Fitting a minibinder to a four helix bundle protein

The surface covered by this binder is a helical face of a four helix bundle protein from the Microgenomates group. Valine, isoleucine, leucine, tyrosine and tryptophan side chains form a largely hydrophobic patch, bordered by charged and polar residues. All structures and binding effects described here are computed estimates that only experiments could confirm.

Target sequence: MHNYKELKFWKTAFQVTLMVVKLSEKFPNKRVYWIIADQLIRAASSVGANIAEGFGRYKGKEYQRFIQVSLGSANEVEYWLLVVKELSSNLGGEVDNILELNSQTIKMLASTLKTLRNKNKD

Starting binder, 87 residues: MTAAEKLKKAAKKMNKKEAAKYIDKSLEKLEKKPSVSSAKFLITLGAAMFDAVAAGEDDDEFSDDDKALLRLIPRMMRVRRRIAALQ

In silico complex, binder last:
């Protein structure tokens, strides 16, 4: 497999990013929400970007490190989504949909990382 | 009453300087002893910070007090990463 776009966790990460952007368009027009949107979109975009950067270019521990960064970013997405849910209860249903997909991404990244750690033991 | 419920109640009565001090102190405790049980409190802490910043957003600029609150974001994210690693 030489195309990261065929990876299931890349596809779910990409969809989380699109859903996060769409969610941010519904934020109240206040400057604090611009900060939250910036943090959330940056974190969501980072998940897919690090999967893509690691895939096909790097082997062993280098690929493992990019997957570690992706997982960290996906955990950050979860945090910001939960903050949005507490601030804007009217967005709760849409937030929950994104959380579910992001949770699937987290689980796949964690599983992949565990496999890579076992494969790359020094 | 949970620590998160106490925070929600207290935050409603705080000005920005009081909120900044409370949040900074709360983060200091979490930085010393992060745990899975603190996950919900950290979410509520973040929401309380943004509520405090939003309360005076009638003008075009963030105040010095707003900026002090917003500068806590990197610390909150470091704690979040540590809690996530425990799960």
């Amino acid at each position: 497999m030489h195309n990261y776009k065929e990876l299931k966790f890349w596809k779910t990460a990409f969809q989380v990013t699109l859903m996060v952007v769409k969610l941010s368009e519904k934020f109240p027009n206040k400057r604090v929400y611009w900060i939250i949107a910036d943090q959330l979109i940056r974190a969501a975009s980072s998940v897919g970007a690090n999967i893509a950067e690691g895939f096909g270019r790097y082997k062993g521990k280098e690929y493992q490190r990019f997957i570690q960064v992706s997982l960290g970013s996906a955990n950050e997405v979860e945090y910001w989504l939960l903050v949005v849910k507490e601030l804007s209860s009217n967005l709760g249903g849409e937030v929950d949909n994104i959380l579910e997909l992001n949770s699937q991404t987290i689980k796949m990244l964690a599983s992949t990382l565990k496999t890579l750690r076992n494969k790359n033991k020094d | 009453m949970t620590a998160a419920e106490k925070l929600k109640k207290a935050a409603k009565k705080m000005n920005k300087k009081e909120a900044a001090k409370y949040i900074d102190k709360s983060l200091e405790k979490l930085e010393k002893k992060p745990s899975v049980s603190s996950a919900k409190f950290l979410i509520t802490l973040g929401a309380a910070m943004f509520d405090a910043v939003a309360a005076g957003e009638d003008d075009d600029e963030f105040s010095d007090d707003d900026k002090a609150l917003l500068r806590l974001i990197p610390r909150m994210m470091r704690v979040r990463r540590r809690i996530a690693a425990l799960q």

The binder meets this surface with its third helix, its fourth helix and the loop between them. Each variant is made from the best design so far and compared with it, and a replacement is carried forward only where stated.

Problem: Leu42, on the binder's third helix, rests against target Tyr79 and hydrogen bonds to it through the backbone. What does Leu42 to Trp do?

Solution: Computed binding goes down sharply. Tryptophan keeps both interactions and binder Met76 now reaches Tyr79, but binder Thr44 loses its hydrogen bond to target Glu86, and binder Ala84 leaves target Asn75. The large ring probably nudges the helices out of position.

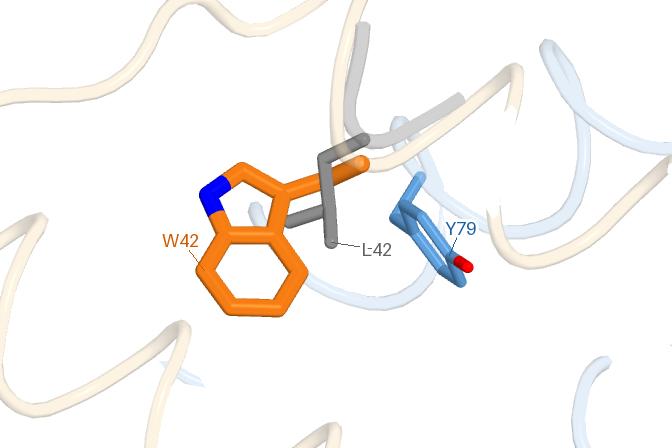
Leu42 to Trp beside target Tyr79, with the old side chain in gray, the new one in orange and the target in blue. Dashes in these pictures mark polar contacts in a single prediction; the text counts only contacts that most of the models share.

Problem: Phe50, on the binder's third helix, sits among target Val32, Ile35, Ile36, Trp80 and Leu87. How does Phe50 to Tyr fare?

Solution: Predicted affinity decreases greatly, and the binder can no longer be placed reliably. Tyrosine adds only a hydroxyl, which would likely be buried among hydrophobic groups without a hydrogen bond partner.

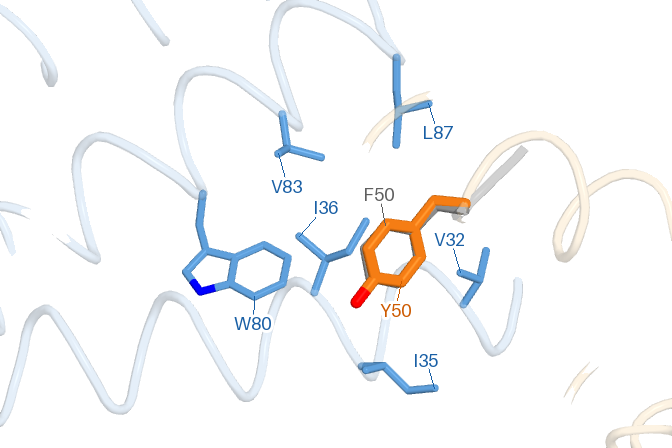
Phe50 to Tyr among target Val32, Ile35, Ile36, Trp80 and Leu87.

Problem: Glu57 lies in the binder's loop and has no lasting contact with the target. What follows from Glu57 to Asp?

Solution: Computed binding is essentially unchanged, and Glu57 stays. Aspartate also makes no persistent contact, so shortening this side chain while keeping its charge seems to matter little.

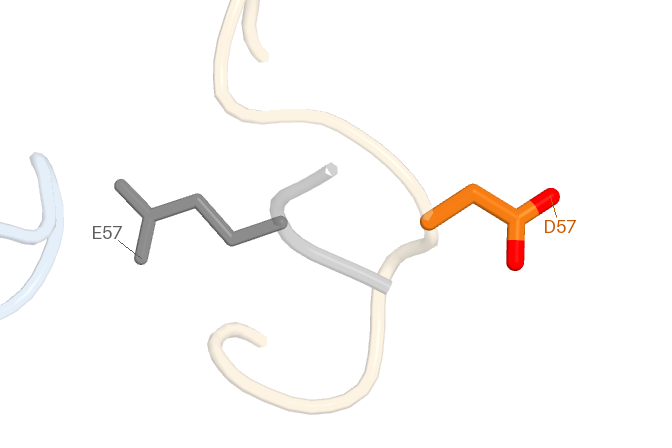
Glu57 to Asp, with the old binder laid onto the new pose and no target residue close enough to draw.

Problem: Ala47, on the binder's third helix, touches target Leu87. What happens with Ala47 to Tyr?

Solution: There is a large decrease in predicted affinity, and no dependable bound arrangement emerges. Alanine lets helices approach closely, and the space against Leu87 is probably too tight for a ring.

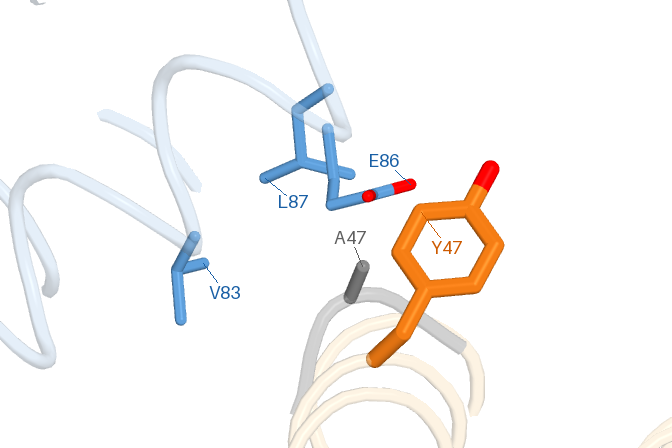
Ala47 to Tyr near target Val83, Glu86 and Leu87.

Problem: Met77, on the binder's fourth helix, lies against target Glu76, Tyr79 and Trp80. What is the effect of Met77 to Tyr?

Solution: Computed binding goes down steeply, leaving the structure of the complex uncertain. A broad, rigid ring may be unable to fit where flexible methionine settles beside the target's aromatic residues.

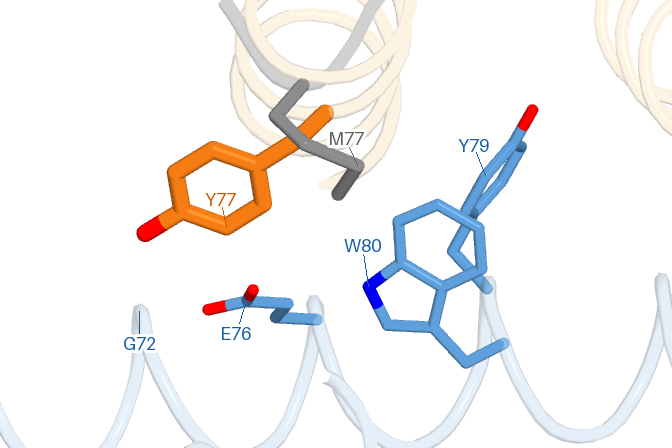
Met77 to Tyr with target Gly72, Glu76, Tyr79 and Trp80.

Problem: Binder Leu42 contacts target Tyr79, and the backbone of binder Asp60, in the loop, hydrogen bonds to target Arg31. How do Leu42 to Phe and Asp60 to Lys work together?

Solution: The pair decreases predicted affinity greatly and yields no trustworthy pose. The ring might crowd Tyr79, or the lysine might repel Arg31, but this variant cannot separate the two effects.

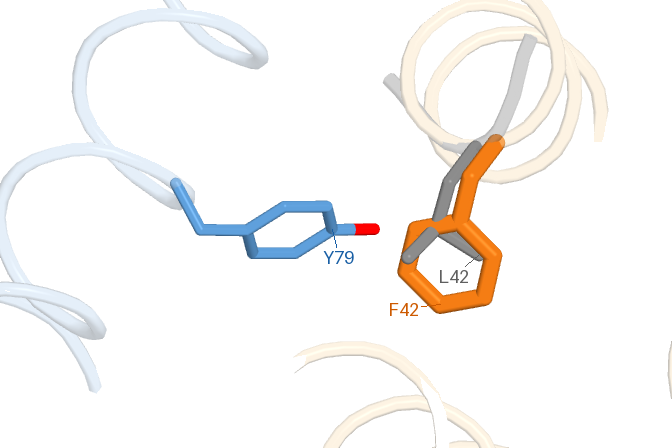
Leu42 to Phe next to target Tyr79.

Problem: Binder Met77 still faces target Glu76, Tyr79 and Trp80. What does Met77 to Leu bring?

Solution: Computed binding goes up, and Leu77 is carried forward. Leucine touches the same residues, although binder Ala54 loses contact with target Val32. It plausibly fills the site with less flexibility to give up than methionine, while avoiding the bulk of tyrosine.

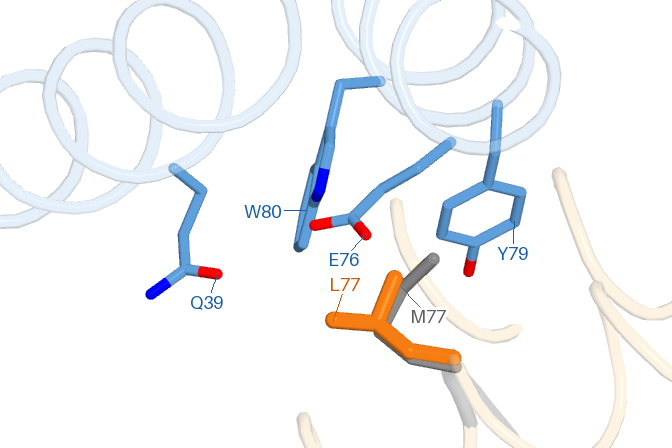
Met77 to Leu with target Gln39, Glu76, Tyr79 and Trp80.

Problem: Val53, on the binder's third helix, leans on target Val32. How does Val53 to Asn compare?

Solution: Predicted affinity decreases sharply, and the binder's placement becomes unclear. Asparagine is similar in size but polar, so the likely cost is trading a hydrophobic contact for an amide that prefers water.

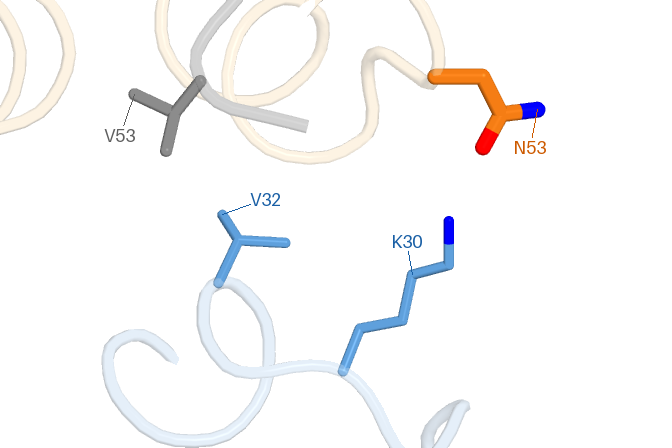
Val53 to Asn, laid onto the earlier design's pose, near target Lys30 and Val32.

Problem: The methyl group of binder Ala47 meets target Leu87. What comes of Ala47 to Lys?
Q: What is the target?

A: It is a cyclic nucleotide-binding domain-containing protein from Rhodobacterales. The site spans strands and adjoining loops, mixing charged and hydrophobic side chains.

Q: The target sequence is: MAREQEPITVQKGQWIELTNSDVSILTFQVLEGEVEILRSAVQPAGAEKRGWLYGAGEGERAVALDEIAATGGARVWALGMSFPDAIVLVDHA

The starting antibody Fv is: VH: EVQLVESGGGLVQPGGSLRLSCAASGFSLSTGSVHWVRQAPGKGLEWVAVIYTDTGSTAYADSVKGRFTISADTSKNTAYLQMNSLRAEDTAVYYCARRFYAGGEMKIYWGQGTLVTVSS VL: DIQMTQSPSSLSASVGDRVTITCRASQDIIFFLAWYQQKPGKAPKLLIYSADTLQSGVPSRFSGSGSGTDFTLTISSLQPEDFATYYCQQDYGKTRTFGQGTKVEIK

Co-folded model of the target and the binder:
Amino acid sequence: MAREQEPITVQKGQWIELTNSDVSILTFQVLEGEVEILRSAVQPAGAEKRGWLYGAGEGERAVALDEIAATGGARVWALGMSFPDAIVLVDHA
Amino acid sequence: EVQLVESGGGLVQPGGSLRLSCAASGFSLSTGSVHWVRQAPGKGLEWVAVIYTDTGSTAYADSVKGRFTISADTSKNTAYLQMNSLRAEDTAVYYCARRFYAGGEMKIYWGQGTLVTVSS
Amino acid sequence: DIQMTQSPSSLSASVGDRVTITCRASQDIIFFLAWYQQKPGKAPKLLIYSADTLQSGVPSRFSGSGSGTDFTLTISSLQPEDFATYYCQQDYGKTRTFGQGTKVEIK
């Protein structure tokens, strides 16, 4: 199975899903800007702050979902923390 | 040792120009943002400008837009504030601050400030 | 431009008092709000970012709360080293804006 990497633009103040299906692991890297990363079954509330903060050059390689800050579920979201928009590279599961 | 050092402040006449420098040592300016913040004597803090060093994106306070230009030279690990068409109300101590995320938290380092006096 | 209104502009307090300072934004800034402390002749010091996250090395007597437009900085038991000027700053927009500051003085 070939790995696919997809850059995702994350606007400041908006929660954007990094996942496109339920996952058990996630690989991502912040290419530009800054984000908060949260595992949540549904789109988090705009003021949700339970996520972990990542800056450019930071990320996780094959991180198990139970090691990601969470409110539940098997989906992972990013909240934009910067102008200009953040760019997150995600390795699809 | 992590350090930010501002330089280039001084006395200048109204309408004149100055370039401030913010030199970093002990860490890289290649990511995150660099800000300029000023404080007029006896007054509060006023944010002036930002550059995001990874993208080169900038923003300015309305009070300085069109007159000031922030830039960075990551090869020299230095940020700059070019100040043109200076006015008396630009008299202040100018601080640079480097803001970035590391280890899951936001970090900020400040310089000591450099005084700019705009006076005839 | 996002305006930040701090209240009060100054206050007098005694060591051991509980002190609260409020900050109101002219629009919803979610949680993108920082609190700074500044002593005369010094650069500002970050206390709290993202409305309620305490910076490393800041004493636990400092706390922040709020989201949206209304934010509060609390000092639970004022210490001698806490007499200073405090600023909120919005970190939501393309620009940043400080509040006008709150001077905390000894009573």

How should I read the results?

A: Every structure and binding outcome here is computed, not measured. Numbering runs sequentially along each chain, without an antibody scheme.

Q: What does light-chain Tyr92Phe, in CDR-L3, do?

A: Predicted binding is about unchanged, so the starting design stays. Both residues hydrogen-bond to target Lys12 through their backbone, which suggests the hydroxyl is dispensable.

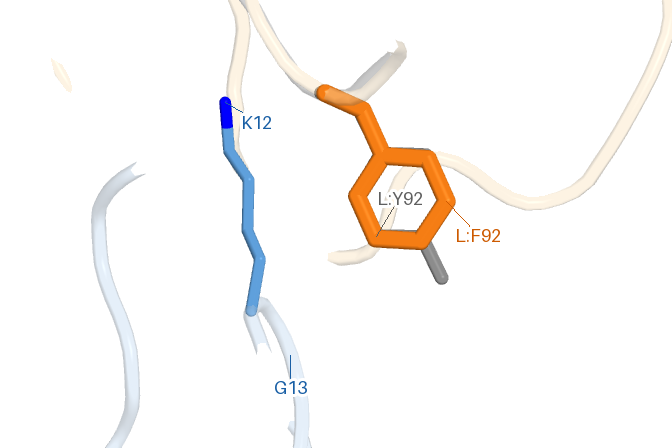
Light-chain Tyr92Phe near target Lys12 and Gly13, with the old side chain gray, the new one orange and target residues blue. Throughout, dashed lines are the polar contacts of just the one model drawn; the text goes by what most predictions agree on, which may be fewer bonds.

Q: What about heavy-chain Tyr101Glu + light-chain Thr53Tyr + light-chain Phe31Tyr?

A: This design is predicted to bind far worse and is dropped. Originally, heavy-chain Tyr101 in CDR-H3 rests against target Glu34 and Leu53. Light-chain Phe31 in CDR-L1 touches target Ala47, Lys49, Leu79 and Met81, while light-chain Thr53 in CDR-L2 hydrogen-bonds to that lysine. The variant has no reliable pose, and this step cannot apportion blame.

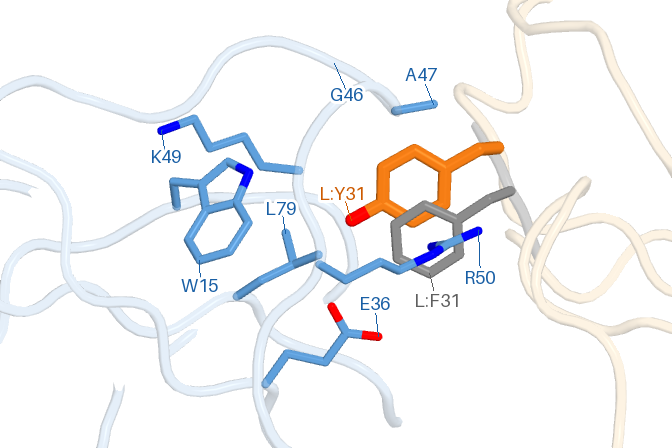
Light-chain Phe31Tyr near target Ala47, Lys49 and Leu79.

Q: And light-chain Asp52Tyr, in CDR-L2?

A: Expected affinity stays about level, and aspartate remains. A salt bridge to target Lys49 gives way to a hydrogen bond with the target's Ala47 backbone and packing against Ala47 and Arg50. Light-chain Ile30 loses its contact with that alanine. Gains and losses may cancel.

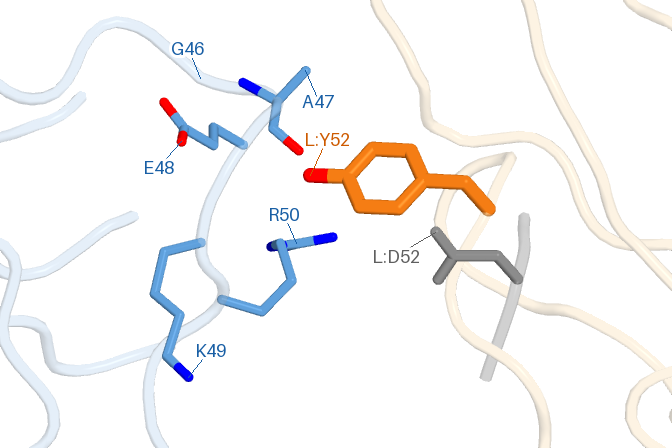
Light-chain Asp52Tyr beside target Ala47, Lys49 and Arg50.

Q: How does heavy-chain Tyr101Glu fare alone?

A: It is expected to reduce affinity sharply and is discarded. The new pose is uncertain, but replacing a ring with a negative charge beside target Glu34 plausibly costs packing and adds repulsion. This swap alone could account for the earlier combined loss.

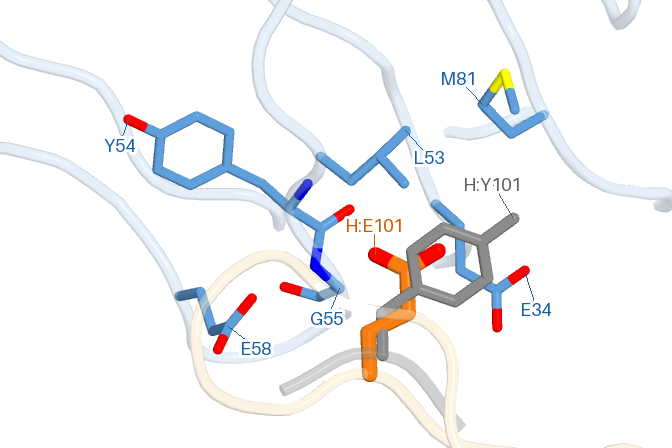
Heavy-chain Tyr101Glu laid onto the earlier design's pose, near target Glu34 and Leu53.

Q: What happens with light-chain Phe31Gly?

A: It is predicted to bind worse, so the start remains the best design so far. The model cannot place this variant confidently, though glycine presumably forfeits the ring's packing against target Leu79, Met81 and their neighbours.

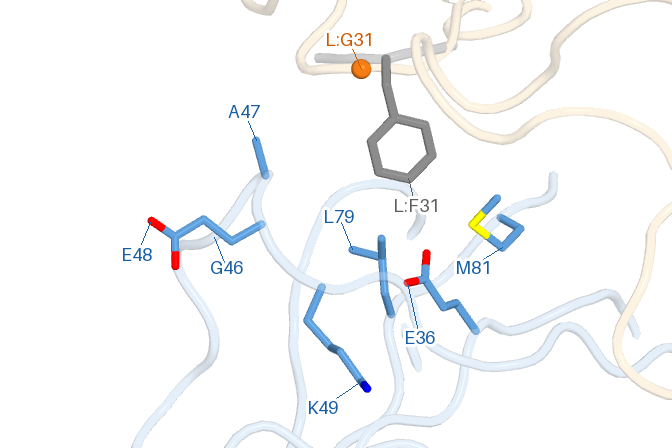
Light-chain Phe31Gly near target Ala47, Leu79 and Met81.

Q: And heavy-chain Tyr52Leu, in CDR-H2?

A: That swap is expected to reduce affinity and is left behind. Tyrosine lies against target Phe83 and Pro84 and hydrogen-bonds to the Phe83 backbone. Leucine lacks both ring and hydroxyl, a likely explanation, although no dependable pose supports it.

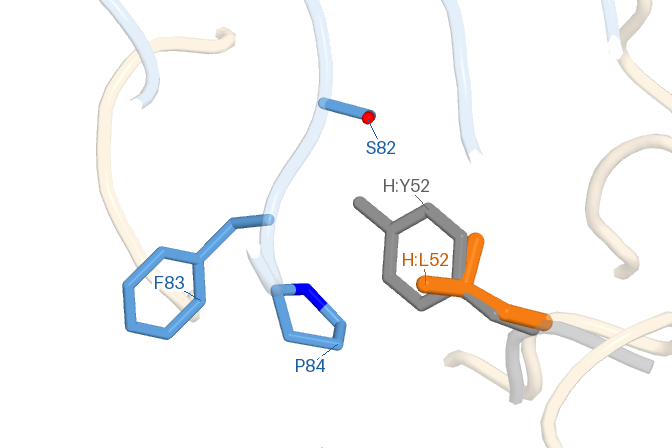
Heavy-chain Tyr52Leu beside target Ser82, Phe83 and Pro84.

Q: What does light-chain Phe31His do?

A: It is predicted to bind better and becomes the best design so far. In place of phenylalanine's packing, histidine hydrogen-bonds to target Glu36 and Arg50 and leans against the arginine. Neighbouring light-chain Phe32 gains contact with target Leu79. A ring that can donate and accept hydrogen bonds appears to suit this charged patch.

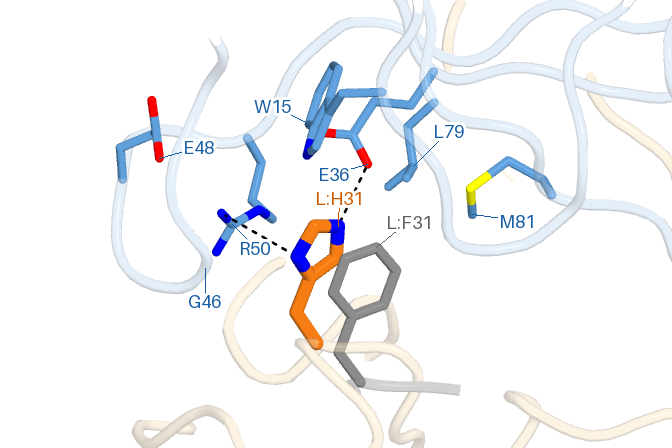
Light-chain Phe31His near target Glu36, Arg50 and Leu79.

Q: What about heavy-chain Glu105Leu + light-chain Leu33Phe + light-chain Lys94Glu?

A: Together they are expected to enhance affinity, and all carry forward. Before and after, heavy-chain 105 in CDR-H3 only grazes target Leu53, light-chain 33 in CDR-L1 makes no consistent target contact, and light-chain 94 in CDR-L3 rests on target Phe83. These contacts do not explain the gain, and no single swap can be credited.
• • • • •
TASK INSTRUCTIONS >>
Give again the lines of the listing above that run from the one with "A: Every structure" up to and including the one with "Light-chain Tyr92Phe near". Keep them exact and omit the pictures.

RESULT OF THE TASK >>
A: Every structure and binding outcome here is computed, not measured. Numbering runs sequentially along each chain, without an antibody scheme.

Q: What does light-chain Tyr92Phe, in CDR-L3, do?

A: Predicted binding is about unchanged, so the starting design stays. Both residues hydrogen-bond to target Lys12 through their backbone, which suggests the hydroxyl is dispensable.

Light-chain Tyr92Phe near target Lys12 and Gly13, with the old side chain gray, the new one orange and target residues blue. Throughout, dashed lines are the polar contacts of just the one model drawn; the text goes by what most predictions agree on, which may be fewer bonds.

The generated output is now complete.